I don’t understand you, Suzi said, and she asked, why did I have to talk in this pompous way? She didn’t understand at all. So that now, rigid on the bedspread while the Avvocato Malerba drew the curtains before removing his jacket and shirt, I recognized this as another of those increasingly frequent conversations where one feels that one must reconstruct the entire history of Western thought just to knock the undesirable parts down again, say absolutely everything in order to say anything at all. Which at the price I was no doubt paying to call suburban Milan from suburban Strasbourg, at hotel rates, would be imprudent to say the least. Such is the power of money over human relationships. And once again it occurred to me that one of the sources of immense uneasiness in my marriage had always been the growing preoccupation that both my wife and in a different way my daughter were, if not stupid, then hardly very intelligent No, they are not particularly intellige
nt, I told myself. They don’t discriminate. They don’t think. And the agony here is that one feels presumptuous and. judgemental in reaching such conclusions, in deciding that one’s wife and daughter are not particularly intelligent, yet on the other hand one cannot help but be aware of the evidence that comes constantly before one’s eyes. So that perhaps one of the reasons I fell so completely for her when I did was the illusion she managed to generate of being deeply wise and extremely intelligent. The illusion. Let’s talk when I get back, I said to my daughter.
She laughed. Switching back to English, she said, You always back down from an argument, don’t you, Daddy?
Happy birthday as of tomorrow, I managed, and finding, on getting the phone down, the Avvocato Malerba buttoning a white shirt over a grey hollow of chest hair, I asked him - I would pay the phone-bill of course, I said - if he knew what Nietzsche had once written down in his notebook as the most cogent argument against his own cherished notion of The Eternal Return, the eternal repetition of all things?

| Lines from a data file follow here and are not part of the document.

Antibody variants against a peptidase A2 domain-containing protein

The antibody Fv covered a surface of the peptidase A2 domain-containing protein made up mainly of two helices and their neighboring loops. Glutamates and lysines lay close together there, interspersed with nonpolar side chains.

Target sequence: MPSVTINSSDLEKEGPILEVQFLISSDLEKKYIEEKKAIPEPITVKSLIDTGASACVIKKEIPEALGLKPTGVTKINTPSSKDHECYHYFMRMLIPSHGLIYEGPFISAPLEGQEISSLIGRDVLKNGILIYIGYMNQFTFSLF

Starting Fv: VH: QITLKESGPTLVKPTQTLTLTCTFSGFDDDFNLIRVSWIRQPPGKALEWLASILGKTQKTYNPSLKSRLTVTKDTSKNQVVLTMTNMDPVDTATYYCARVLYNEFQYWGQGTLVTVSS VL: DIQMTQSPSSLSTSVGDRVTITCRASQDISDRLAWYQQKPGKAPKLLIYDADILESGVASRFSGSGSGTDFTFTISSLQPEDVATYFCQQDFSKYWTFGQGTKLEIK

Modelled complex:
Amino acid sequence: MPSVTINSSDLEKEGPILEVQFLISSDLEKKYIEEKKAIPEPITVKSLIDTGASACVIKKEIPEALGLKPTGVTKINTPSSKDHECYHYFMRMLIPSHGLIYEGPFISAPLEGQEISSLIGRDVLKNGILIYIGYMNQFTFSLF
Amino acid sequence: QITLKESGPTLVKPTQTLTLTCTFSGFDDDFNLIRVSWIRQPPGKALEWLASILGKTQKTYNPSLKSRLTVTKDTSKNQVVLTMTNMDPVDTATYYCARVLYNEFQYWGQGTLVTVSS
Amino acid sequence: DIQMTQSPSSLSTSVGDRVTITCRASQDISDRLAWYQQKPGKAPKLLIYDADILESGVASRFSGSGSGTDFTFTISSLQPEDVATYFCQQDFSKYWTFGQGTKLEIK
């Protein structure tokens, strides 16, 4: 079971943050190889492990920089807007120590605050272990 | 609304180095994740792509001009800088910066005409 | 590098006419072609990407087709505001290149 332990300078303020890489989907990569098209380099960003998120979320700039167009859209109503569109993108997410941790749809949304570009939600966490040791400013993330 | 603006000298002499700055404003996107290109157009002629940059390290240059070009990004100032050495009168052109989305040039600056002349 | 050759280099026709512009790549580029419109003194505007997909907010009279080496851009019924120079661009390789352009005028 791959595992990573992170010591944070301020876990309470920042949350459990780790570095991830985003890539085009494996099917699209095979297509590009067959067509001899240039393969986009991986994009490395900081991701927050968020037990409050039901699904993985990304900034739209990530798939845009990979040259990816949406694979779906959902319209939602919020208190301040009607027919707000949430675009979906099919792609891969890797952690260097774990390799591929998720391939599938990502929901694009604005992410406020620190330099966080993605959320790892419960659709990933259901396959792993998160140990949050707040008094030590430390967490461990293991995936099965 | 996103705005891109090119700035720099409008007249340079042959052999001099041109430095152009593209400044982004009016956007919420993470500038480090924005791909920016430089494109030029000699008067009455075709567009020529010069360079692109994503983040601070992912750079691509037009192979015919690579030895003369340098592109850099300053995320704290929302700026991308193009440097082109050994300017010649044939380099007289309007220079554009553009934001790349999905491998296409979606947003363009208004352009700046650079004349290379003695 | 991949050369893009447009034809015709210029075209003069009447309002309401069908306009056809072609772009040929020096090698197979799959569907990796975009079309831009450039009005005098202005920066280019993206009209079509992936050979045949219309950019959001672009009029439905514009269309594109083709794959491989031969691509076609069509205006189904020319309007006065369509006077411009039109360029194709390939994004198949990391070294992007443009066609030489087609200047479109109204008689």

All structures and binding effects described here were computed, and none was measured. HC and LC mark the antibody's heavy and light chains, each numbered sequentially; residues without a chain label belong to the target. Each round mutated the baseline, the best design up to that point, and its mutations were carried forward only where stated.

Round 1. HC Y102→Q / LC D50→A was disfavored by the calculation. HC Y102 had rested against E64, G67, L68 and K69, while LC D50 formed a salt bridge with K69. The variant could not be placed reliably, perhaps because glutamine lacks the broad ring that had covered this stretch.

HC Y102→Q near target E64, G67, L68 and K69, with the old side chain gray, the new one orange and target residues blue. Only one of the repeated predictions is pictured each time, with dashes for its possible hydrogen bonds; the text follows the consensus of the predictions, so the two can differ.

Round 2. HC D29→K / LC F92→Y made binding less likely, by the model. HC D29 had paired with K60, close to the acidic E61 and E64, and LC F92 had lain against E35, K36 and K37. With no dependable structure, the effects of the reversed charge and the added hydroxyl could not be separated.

Determined to show off his English, which it occurs to me now might be a plausible reason for his having agreed to come on this trip — seventy-two hours of free English lessons - the Avvocato Malerba said he found Nietzsche unbearably presumptuous and judgemental. He actually used those two words, presumptuous and judgemental. The world would have been a better place, said the Avvocato Malerba, without people like Nietzsche, who had been criminally responsible, he said, for the rise of Nazism and Fascism. He preferred Spinoza himself. So there seemed no point in telling the Avvocato Malerba, or indeed any person who could prefer Spinoza to Nietzsche, that the most cogent argument against the notion of the eternal return, for Nietzsche, was the existence of his mother and sister.